Owner of www.hoylesfitness.com. Personal Trainer, Father and fitness copy writer. Working hard making the world fitter and healthier!

9 thoughts on “21 Basic Tips to Improve Your Cooking”

  1. Hey Steve,

    Really a good and easy-to-follow list. Always a pleasure to read your articles! This one points out some simple advices that every kid should learn. Unfortunately neither schools (at least most of them) nor parents (at least some) teach it. So most people have to learn it on their own (which needs some personal involvement – like reading your article!).

  2. Thanks Andi!

    It really is unfortunate that many schools don’t teach real world cooking. In school I learnt to make bread, a cake and scones – they didn’t teach us the basics at all!
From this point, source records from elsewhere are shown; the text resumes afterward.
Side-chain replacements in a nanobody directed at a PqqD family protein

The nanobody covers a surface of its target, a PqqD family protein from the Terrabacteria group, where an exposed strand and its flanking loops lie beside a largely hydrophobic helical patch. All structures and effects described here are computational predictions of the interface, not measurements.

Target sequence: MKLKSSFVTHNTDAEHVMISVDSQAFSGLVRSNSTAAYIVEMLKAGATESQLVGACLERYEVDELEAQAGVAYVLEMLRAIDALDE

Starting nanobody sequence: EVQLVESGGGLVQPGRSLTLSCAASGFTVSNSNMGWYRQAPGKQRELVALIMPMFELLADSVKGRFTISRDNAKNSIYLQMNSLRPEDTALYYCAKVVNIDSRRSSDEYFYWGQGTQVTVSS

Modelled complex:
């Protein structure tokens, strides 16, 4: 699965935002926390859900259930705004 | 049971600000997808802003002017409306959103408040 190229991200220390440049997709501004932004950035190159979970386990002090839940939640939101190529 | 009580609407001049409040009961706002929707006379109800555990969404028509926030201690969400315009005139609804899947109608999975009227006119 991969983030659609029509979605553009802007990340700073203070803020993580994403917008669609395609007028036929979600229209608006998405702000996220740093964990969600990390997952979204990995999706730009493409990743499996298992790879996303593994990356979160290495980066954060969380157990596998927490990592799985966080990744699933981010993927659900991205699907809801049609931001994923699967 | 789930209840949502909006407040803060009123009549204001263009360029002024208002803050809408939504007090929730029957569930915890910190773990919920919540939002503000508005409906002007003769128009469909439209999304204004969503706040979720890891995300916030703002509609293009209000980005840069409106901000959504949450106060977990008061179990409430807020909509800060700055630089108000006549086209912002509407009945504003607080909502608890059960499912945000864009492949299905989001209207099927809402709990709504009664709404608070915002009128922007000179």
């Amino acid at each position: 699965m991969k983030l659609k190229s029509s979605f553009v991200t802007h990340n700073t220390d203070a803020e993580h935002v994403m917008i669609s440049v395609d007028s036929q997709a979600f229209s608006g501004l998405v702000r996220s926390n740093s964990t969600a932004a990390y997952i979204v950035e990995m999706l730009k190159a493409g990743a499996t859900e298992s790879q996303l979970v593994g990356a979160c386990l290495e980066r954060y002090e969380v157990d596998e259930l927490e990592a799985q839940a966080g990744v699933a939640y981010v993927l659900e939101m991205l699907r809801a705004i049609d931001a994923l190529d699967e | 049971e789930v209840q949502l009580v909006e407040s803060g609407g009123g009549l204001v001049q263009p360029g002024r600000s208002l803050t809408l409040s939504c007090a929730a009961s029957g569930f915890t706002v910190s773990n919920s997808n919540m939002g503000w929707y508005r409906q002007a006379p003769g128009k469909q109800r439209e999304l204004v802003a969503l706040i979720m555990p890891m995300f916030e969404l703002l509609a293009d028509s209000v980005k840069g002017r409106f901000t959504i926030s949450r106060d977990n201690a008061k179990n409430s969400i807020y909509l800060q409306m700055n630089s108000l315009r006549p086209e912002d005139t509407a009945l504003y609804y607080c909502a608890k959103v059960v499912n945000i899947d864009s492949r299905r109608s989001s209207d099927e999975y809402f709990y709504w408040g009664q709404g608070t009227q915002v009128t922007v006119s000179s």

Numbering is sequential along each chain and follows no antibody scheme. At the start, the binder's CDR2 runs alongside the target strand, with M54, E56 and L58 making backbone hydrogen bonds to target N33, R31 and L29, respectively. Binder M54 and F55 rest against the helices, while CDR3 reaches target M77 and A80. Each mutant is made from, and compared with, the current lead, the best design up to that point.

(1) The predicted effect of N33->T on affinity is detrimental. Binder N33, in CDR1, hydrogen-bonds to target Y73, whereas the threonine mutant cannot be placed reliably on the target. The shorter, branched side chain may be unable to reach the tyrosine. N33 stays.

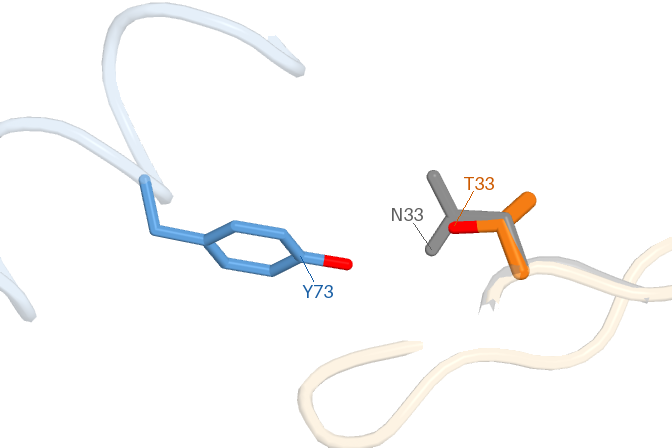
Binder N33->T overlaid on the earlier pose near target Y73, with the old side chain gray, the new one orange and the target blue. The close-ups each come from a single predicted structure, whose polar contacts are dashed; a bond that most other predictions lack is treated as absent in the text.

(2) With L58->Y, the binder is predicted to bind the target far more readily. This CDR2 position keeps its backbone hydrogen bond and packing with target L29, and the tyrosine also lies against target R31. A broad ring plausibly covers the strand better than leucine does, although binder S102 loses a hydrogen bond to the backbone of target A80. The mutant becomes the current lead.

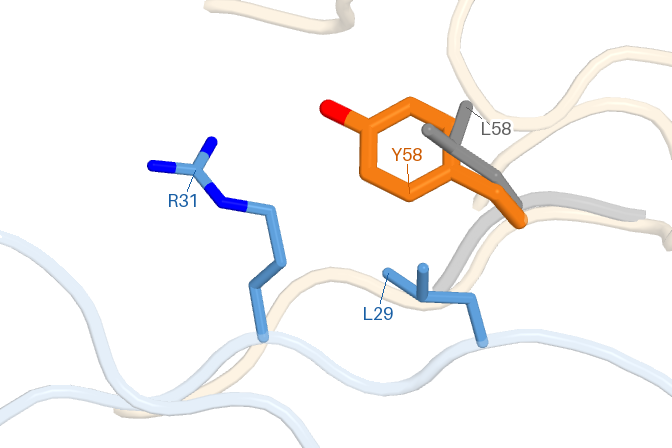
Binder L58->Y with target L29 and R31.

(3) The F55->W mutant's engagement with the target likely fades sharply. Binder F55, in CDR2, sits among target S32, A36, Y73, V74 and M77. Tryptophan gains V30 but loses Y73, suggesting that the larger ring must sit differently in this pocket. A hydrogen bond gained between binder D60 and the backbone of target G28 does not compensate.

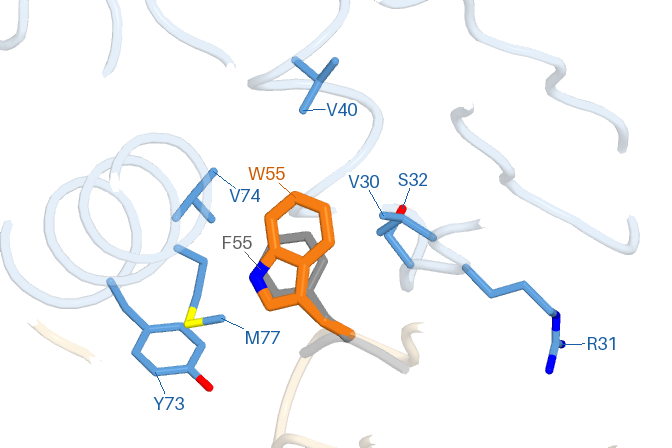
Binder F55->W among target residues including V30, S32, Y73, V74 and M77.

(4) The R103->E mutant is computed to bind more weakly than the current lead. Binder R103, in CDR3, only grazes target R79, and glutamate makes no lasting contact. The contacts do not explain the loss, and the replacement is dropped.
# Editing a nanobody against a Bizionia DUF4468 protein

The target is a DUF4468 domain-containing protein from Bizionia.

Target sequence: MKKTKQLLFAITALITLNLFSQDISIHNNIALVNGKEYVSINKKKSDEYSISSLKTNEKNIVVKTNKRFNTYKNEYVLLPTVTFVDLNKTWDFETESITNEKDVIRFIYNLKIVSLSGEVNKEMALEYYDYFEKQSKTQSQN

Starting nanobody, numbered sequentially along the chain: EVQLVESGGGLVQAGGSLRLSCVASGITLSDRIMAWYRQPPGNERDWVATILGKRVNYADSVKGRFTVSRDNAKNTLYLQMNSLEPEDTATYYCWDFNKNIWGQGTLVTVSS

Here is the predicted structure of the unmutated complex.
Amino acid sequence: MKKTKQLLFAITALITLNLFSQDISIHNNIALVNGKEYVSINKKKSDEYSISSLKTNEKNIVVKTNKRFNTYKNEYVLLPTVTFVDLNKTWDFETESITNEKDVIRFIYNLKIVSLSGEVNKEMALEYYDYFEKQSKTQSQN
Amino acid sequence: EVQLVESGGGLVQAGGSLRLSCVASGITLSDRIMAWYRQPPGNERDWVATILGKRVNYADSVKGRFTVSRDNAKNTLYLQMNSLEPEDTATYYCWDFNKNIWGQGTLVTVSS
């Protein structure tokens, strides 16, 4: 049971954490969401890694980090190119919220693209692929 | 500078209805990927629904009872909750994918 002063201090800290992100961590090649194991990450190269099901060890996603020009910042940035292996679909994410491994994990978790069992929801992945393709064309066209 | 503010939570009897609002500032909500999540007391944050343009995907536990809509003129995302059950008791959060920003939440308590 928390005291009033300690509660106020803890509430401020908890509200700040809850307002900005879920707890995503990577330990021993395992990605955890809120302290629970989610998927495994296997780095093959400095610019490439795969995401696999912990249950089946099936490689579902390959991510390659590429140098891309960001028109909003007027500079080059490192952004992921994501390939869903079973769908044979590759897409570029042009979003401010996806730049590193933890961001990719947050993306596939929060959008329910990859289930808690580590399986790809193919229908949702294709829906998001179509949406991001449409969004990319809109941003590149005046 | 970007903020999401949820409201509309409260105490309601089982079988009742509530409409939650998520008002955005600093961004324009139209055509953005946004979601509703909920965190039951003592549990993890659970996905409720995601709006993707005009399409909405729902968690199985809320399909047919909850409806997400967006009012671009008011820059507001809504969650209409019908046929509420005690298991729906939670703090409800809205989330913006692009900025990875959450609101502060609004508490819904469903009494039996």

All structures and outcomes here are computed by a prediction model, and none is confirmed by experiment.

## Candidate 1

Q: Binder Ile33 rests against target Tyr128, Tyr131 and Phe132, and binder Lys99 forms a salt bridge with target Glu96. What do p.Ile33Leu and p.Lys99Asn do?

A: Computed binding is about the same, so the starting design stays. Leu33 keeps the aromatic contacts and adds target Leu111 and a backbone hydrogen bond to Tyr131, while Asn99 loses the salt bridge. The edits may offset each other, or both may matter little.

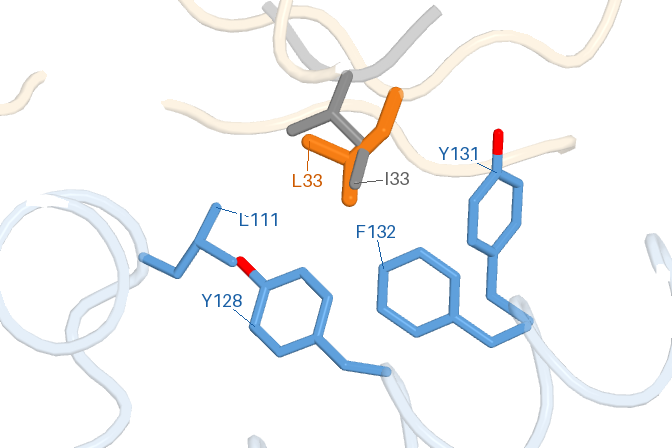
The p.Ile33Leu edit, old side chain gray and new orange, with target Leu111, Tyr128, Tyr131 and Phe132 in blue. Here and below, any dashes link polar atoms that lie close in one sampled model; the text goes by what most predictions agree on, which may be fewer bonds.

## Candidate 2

    Hopefully lots of people will read the article and put some of the tips into practice!

  3. I guess it’s the same in every country…some funny baking lessons but no background information about nutrition and basic cooking skills at all. I also hope that many people read this article (I shared it again and also added your blog to the blog list at mine).
    Btw. I think it’s a pretty good idea to share quality content articles (like this one) from time to time again (if you hadn’t shared it again I probabely wouldn’t had read it).

  4. Yes, the nutrition element of cookery is lost on students, which is a shame given it is so important.

    Thank you for re-sharing the article! I have linked to your blog in my links section.